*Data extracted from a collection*
######

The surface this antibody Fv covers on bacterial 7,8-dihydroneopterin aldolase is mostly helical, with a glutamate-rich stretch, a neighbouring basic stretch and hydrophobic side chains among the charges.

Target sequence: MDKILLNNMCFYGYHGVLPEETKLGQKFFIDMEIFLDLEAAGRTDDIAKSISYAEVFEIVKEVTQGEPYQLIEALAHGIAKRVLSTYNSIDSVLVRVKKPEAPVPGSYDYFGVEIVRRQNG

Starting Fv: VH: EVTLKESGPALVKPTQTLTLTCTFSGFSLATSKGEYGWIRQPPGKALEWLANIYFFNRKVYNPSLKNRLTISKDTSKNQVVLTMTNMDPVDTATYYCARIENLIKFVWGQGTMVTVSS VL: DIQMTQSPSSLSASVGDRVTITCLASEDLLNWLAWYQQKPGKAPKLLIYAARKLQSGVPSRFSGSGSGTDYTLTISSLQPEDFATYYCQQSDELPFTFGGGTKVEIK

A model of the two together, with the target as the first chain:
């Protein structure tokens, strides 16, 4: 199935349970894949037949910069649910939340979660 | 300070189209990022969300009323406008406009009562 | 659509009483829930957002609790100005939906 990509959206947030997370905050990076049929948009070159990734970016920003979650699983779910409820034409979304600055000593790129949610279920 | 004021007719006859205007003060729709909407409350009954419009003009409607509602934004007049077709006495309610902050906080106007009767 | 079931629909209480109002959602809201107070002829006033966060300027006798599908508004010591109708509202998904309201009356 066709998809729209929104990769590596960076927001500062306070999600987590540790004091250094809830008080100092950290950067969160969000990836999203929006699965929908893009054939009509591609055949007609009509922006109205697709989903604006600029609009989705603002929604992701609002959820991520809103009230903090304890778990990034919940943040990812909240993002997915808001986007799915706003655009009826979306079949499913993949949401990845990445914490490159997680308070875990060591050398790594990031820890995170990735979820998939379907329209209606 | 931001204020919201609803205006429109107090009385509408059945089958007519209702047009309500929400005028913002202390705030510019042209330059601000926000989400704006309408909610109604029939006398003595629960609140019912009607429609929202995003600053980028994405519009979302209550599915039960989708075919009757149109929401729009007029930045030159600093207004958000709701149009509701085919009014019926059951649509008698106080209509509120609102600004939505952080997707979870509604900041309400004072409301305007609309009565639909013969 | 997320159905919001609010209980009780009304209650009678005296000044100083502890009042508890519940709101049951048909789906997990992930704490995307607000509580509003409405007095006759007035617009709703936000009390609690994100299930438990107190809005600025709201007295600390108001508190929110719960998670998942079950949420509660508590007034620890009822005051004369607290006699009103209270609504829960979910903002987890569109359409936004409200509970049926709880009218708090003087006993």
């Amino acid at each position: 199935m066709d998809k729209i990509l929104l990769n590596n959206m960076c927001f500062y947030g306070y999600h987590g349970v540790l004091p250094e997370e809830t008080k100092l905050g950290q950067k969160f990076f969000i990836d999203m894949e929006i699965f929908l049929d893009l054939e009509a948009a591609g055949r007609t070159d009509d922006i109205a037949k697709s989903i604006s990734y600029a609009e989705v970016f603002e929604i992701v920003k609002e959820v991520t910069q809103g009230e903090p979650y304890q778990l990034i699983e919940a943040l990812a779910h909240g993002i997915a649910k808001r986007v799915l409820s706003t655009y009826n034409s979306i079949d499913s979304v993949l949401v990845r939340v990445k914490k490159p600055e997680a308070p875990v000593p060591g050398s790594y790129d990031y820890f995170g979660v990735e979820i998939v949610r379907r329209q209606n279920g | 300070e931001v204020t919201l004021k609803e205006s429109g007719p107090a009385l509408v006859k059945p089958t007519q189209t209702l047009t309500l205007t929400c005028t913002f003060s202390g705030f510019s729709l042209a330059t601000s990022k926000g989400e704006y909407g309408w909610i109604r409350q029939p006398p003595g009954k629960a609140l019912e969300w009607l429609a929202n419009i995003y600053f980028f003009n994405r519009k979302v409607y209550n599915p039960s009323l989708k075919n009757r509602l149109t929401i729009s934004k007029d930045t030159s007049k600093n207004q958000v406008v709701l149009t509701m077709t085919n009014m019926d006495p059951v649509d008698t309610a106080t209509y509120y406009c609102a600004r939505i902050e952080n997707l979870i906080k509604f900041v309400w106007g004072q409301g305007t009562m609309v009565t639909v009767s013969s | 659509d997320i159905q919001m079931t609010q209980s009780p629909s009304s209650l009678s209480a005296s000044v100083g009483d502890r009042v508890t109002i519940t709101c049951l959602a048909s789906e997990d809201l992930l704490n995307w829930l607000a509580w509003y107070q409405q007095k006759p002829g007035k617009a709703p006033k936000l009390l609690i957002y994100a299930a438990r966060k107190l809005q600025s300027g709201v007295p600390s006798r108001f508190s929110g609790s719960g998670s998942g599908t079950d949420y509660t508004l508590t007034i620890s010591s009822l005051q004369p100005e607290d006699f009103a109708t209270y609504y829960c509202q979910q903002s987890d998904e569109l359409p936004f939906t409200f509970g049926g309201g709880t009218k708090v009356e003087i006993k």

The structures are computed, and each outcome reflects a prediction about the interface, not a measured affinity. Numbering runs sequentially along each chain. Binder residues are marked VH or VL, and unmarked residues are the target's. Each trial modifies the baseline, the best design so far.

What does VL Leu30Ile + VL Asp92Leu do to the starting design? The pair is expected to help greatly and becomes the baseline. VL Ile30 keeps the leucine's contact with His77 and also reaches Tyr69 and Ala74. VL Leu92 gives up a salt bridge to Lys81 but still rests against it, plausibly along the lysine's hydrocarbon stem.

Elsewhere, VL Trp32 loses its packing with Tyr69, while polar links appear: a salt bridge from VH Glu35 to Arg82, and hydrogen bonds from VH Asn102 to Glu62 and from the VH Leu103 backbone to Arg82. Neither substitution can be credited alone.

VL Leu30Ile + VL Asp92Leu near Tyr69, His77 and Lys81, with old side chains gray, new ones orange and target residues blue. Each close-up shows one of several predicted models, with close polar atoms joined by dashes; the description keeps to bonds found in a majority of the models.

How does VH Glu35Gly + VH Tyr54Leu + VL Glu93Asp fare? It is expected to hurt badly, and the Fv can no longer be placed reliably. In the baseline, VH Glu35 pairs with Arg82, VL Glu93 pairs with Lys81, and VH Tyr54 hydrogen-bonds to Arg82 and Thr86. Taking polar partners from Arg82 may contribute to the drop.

######

*Task objective*
Search the data above for the string "bridge" and report each line that holds it.

*Your response*
What does VL Leu30Ile + VL Asp92Leu do to the starting design? The pair is expected to help greatly and becomes the baseline. VL Ile30 keeps the leucine's contact with His77 and also reaches Tyr69 and Ala74. VL Leu92 gives up a salt bridge to Lys81 but still rests against it, plausibly along the lysine's hydrocarbon stem.
Elsewhere, VL Trp32 loses its packing with Tyr69, while polar links appear: a salt bridge from VH Glu35 to Arg82, and hydrogen bonds from VH Asn102 to Glu62 and from the VH Leu103 backbone to Arg82. Neither substitution can be credited alone.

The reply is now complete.